My statement had a sensational effect on the assembly, who, one by one, sneaked out of the door, leaving Hez and his odd guest alone. As soon as the junior member, Hez's father, came in, Hez took my animals to the shed and fed them, and told me to help myself to the best in the store. "Ye know what ye want; I don't."

Hez said he was sorry he was just out of butter and bread. I was sorry, too. Wishing a light supper, I selected one yeast cake (warranted 104 per cent. pure), a pint of corned oysters (light weight), some crackers, and leaf lard, to take the place of butter, and a cake of bitter chocolate. I left a few things unmolested; such as soap, cornstarch, cloves, baking-powder and stove-polish.

My assorted supper went down all right until I tackled the chocolate. Chocolate is a favorite beverage of mine; besides, I wanted a hot drink. To be good, chocolate must be well dissolved. No pot was to be had, save a flower-pot with a hole in the bottom. A great idea popped into my head. I would drink chocolate on the instalment plan. Did you ever try it? If not, don't let your curiosity get the better of you.

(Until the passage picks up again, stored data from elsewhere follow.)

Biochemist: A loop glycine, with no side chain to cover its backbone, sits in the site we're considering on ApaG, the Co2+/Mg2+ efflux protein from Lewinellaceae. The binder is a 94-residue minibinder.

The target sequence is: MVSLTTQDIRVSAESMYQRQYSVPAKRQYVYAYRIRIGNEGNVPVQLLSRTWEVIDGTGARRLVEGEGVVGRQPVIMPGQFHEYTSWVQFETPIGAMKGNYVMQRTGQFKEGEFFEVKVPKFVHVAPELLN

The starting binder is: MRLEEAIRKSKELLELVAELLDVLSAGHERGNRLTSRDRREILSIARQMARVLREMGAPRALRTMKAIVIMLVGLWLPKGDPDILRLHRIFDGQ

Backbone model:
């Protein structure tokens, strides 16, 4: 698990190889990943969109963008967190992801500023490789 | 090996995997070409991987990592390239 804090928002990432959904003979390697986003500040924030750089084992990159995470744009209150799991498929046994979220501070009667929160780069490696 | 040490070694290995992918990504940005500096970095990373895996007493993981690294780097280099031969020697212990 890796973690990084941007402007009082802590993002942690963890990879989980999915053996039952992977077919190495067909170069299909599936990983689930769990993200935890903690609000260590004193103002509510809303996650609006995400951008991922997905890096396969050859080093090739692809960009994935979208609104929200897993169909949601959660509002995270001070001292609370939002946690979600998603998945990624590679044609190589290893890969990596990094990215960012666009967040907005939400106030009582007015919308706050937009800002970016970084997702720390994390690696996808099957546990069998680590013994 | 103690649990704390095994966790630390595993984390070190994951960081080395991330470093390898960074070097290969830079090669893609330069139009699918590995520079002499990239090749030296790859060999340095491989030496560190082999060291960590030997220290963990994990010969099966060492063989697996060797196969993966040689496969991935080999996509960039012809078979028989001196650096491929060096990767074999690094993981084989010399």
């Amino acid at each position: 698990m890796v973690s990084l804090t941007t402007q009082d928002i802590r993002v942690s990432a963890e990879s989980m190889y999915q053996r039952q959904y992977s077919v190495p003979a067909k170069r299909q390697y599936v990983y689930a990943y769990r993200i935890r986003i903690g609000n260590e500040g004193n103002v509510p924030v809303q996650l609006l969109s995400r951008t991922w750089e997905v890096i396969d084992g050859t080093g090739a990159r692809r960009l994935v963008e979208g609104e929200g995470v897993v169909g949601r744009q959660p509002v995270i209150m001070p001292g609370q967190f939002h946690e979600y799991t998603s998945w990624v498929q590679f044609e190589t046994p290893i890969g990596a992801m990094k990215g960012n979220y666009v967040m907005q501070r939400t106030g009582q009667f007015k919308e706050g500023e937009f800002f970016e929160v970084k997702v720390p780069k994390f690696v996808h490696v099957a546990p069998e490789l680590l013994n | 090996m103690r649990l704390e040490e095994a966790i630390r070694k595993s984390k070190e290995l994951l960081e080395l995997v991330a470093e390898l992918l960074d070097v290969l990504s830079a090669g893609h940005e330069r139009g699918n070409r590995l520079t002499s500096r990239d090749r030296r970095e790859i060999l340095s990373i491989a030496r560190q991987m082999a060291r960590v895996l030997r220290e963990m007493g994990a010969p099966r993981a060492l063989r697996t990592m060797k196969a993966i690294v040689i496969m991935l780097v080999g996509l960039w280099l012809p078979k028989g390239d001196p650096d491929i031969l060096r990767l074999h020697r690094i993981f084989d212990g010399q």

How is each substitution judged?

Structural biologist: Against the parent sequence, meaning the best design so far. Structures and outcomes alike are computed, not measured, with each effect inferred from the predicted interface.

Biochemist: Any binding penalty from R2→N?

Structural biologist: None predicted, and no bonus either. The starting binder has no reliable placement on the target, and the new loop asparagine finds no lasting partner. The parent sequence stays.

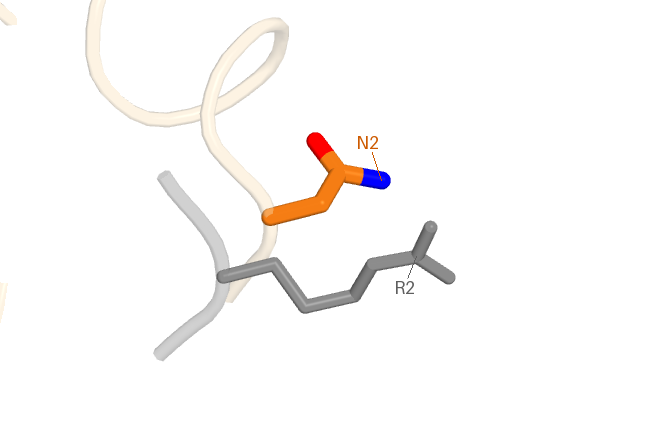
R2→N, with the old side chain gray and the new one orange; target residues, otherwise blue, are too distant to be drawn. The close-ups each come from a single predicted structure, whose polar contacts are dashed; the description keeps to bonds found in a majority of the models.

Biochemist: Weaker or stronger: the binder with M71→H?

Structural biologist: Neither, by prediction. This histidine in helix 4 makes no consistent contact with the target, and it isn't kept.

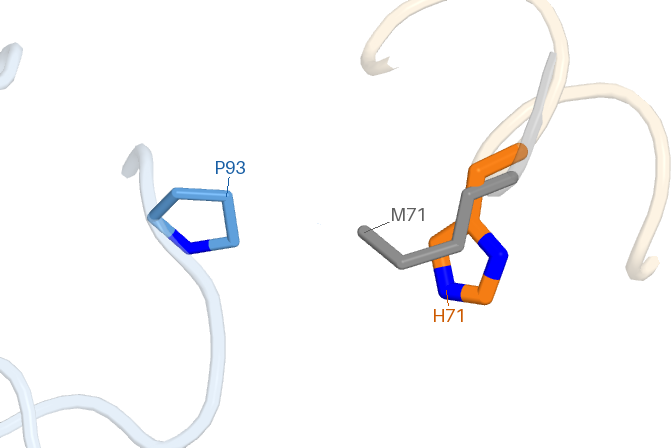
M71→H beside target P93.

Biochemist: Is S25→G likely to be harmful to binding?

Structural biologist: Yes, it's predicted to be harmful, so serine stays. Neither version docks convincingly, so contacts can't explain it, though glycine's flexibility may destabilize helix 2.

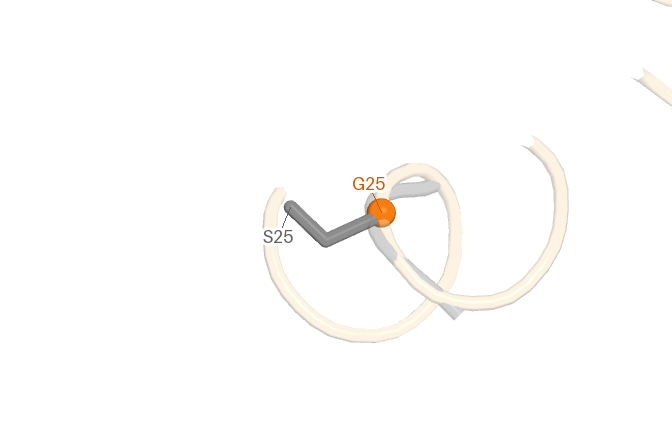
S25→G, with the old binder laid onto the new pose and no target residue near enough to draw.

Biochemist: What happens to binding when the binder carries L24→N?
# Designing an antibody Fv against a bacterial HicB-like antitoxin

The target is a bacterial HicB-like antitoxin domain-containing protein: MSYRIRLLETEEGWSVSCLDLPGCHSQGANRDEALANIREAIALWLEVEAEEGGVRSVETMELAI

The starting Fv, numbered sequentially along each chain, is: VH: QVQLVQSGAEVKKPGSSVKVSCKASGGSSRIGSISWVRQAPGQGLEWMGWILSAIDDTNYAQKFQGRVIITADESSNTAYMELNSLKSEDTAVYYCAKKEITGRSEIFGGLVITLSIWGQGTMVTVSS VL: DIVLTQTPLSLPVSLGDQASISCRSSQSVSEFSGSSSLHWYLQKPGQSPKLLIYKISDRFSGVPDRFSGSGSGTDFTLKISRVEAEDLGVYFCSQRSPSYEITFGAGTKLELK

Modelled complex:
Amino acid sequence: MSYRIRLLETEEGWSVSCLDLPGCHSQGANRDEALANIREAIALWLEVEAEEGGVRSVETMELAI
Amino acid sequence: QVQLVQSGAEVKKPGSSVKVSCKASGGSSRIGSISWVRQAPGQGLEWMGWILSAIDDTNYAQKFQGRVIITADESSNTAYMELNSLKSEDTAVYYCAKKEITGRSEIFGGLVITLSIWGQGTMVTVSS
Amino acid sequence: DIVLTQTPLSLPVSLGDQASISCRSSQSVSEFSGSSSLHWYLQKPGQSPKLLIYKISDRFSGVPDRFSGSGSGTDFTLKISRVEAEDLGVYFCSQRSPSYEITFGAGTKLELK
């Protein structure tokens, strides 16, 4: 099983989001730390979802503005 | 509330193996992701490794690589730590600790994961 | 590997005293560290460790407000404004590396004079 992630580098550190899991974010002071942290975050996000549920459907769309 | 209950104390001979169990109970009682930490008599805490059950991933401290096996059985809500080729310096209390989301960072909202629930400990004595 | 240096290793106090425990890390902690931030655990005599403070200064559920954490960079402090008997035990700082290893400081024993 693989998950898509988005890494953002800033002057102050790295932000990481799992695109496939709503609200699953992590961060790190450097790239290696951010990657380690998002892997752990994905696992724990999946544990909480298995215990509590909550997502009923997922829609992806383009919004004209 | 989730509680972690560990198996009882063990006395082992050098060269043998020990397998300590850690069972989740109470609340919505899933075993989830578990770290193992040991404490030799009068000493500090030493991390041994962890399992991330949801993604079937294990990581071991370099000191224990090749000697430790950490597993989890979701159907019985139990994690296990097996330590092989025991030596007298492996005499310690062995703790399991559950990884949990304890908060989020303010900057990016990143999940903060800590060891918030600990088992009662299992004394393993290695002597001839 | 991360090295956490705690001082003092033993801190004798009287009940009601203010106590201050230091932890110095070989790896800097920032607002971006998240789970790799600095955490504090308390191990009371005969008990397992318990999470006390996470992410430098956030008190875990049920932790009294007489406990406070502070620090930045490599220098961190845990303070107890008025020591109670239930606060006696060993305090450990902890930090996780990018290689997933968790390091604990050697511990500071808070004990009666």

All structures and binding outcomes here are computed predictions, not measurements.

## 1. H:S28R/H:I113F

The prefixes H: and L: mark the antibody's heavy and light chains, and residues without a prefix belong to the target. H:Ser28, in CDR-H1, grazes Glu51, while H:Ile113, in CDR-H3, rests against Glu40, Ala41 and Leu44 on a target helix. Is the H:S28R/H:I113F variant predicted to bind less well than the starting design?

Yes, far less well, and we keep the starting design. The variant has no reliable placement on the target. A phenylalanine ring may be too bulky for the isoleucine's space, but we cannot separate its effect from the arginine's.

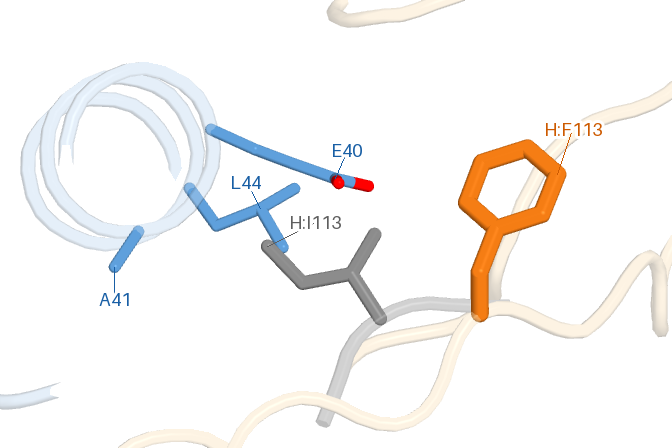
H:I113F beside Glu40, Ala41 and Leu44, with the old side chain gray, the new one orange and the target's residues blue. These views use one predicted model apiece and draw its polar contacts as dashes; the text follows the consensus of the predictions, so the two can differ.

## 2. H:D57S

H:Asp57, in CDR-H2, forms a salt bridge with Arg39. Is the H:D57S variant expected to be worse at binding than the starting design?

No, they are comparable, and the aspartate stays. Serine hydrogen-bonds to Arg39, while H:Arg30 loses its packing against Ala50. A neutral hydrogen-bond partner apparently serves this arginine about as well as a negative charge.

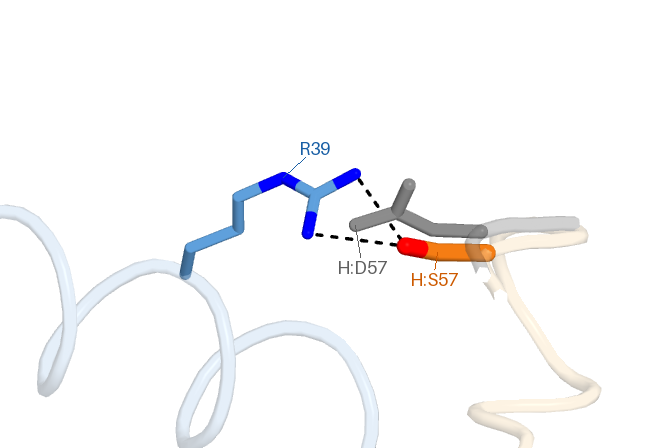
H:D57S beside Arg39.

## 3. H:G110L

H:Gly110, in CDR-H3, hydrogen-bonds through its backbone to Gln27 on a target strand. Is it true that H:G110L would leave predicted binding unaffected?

Chocolate belongs to the bean family, and the bean is a very treacherous thing--chocolate bean, castor-oil bean, pork-bean, and all kinds. I first ate the cake of chocolate, then some sugar, and drank two dippersful of hot water,--then shook myself. That mixture might suit my stomach, I thought, but it doesn't delight my palate. I felt I had eaten a heavy meal unwittingly, and sat down to digest it. I hadn't sat long before I felt myself swelling. Something within was sizzling and brewing and steaming; gas and steam choked me. I was sure there was going to be a demonstration in my honor that I had not bargained for. The yeast cake came to mind; then I knew the cause. My body grew warm, and finally I was so hot that I had to go to the garret and take a cold bath; after which I excused myself to the clerk, and went to bed, and dreamed I was being cremated alive.

Next morning, on invitation of the superintendent, I visited the Pocock Coal Mine, situated close by, and had an enjoyable trip through its subterranean passages.